**What is expected:**
Scan the entries for the word "most" and report how many lines contain it, as a number with no other words.

[[ Data excerpts open ]]

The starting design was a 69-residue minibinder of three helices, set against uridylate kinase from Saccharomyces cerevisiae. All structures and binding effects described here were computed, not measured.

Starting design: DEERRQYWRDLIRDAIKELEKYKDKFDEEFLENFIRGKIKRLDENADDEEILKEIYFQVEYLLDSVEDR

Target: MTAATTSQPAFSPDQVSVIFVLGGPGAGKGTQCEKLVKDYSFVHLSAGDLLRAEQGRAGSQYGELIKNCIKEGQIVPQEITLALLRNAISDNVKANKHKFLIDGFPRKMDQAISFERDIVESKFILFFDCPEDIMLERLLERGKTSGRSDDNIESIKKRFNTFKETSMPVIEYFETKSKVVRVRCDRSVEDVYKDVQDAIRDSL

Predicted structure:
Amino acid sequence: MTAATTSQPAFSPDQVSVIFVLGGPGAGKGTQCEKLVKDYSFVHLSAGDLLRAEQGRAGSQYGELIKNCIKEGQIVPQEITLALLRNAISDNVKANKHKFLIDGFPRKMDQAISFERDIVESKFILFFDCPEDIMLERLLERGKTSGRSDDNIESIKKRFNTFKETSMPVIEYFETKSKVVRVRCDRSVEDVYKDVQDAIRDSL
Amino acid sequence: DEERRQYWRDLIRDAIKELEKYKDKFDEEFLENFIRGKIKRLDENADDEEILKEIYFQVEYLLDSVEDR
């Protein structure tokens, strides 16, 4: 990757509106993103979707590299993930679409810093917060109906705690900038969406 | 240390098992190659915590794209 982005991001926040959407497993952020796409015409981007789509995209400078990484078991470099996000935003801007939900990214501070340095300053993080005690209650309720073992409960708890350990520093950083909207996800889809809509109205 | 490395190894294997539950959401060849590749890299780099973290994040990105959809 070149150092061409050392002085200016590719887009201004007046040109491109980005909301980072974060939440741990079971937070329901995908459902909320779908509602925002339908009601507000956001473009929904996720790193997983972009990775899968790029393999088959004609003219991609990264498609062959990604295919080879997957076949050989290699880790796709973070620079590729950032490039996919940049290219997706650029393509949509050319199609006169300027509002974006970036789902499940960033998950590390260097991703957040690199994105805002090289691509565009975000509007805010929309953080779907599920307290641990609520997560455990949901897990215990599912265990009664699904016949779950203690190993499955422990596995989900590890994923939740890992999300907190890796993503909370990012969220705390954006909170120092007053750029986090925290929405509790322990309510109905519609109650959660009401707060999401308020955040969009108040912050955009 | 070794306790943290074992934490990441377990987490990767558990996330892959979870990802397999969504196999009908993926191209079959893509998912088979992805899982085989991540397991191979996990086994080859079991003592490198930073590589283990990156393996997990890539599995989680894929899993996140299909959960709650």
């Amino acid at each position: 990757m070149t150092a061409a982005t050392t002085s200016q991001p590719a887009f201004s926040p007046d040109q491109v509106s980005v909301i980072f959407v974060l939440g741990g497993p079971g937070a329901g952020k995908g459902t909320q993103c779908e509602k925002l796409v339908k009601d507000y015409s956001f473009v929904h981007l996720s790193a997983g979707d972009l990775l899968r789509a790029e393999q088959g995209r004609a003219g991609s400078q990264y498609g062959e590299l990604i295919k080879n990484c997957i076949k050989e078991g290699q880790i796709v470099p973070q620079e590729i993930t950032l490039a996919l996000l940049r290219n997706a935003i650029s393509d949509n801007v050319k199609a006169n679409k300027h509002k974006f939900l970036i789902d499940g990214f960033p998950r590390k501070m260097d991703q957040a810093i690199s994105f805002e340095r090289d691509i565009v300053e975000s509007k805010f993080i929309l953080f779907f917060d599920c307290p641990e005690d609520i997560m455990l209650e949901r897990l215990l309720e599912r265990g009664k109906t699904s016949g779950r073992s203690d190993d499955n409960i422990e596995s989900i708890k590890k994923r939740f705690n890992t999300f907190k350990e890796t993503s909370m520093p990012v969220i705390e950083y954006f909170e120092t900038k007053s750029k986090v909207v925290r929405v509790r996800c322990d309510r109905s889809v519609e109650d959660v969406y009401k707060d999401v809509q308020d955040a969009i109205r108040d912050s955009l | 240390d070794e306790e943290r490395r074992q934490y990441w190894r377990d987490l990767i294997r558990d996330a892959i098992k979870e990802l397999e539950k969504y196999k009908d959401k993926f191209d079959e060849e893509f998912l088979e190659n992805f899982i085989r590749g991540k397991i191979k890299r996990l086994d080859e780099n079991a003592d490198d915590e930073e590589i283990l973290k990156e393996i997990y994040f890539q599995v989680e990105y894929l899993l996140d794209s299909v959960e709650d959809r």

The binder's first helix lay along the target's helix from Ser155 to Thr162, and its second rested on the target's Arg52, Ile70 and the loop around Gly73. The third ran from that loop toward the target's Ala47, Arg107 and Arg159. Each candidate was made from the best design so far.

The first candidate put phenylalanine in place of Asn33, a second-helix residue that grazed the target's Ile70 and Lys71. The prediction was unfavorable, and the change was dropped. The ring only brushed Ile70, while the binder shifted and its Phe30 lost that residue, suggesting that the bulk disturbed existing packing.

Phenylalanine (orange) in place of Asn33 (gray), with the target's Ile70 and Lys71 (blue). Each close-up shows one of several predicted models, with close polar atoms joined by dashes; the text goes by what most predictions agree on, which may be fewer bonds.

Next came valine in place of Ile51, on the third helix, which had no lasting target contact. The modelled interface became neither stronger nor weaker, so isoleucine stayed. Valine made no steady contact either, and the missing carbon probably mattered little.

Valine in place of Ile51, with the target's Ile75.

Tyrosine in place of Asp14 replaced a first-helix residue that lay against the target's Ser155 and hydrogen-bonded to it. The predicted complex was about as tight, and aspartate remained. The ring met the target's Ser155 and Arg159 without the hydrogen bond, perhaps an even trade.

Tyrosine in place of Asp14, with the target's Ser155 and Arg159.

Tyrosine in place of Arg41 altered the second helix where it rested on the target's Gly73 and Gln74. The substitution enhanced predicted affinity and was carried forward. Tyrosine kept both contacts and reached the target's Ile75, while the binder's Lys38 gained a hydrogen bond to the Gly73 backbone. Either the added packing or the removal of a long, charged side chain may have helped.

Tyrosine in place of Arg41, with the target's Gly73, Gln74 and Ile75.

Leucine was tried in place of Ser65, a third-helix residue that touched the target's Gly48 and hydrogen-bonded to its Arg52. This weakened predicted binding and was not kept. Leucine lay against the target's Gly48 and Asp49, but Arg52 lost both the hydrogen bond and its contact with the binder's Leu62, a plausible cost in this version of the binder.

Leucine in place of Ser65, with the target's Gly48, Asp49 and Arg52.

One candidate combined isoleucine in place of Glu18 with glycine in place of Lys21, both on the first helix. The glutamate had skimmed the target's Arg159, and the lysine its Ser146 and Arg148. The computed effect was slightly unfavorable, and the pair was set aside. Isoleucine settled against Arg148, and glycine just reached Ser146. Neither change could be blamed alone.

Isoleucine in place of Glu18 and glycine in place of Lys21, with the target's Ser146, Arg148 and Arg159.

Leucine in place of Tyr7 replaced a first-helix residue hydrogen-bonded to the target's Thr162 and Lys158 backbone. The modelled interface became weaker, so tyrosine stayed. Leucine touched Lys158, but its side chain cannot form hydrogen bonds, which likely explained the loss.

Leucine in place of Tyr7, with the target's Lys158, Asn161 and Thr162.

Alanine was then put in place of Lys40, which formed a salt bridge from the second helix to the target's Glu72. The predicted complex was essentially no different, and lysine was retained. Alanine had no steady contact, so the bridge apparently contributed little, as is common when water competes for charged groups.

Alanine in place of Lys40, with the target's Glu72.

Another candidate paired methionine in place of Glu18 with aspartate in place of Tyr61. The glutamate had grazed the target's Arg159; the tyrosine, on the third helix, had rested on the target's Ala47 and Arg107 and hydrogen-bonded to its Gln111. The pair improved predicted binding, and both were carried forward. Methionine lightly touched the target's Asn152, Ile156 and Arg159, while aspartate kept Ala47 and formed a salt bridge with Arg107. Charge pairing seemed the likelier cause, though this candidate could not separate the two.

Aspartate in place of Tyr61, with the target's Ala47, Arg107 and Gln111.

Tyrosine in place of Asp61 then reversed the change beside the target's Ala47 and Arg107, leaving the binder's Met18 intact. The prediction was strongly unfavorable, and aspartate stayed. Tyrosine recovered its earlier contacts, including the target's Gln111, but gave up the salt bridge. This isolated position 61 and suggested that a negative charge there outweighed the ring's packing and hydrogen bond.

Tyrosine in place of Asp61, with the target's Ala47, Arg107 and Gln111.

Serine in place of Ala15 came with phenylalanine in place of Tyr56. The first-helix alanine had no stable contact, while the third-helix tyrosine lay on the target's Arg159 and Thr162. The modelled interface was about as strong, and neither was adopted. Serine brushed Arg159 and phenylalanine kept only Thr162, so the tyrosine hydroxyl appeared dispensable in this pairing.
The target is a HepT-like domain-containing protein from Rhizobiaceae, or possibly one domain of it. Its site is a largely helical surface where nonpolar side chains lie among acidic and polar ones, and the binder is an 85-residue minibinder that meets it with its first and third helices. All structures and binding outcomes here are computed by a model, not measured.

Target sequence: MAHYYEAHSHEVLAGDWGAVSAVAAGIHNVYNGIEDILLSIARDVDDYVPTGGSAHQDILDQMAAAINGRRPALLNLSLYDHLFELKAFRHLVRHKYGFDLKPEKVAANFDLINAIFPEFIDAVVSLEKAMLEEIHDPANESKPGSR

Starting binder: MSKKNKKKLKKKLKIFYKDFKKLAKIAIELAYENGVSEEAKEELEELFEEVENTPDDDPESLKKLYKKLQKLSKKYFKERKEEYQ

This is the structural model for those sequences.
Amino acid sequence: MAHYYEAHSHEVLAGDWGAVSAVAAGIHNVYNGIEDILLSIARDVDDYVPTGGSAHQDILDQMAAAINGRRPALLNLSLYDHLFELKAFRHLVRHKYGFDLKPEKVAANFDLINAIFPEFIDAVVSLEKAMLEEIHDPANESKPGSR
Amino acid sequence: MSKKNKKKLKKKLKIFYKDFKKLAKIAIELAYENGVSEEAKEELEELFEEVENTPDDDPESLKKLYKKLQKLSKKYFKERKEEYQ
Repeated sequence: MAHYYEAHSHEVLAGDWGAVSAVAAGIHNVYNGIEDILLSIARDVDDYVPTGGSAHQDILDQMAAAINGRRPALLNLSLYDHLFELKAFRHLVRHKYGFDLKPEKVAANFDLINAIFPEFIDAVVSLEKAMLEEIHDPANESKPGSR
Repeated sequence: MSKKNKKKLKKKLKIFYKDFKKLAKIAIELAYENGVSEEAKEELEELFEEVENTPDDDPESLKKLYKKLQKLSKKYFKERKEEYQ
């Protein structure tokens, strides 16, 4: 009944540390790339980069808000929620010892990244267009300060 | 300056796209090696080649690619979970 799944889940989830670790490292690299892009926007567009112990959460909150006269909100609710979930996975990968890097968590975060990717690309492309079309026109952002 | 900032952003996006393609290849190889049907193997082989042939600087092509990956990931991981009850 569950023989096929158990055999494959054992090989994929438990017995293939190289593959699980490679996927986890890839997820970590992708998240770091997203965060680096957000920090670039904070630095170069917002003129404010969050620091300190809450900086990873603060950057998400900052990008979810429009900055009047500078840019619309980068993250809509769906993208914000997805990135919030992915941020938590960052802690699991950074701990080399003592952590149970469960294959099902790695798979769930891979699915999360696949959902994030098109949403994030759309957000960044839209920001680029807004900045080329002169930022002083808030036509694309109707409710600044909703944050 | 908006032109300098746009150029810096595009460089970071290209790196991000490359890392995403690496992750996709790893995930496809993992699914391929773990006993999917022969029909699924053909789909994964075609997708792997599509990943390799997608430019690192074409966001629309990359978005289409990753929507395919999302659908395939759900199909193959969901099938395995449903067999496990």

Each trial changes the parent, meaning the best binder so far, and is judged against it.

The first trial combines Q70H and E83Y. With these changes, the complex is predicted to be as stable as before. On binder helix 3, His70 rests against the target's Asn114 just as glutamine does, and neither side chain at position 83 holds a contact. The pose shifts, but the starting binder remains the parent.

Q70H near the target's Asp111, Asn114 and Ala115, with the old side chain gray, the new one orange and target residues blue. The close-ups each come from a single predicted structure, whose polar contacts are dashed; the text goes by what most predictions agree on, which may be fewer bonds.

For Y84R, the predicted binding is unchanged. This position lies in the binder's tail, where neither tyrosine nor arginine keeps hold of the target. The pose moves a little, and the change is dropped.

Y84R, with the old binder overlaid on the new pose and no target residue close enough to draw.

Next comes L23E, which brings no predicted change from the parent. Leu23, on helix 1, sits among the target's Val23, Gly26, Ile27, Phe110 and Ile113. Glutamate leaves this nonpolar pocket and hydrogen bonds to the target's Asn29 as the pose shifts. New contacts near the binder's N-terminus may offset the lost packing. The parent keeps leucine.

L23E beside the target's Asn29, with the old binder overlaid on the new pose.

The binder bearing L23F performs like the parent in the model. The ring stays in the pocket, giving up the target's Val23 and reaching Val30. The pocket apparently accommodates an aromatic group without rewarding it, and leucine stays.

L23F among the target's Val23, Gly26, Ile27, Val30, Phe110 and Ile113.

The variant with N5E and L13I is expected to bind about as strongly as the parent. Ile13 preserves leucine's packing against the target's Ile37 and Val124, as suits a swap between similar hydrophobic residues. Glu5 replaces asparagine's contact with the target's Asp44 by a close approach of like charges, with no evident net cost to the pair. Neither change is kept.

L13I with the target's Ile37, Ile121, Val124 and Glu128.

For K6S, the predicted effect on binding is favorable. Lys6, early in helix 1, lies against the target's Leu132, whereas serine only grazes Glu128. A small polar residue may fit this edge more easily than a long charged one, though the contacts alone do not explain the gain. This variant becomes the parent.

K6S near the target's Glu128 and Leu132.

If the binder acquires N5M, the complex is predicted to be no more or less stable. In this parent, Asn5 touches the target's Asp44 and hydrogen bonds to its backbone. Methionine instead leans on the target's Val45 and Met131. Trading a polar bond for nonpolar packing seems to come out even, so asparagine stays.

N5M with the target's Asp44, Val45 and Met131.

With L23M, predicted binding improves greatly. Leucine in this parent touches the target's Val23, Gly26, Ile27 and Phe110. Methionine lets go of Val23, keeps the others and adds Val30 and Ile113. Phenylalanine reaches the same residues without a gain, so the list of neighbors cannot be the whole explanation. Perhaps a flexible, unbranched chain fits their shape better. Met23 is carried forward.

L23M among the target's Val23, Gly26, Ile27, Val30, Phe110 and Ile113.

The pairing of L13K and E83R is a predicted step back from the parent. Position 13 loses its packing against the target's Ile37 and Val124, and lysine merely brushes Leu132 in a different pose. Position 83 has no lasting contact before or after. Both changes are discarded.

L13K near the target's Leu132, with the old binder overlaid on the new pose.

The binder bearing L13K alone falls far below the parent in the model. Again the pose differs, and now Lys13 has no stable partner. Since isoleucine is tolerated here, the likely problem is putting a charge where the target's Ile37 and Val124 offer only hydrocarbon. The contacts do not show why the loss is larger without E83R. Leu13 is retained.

[[ Data excerpts closed ]]

**Exercise output:**
2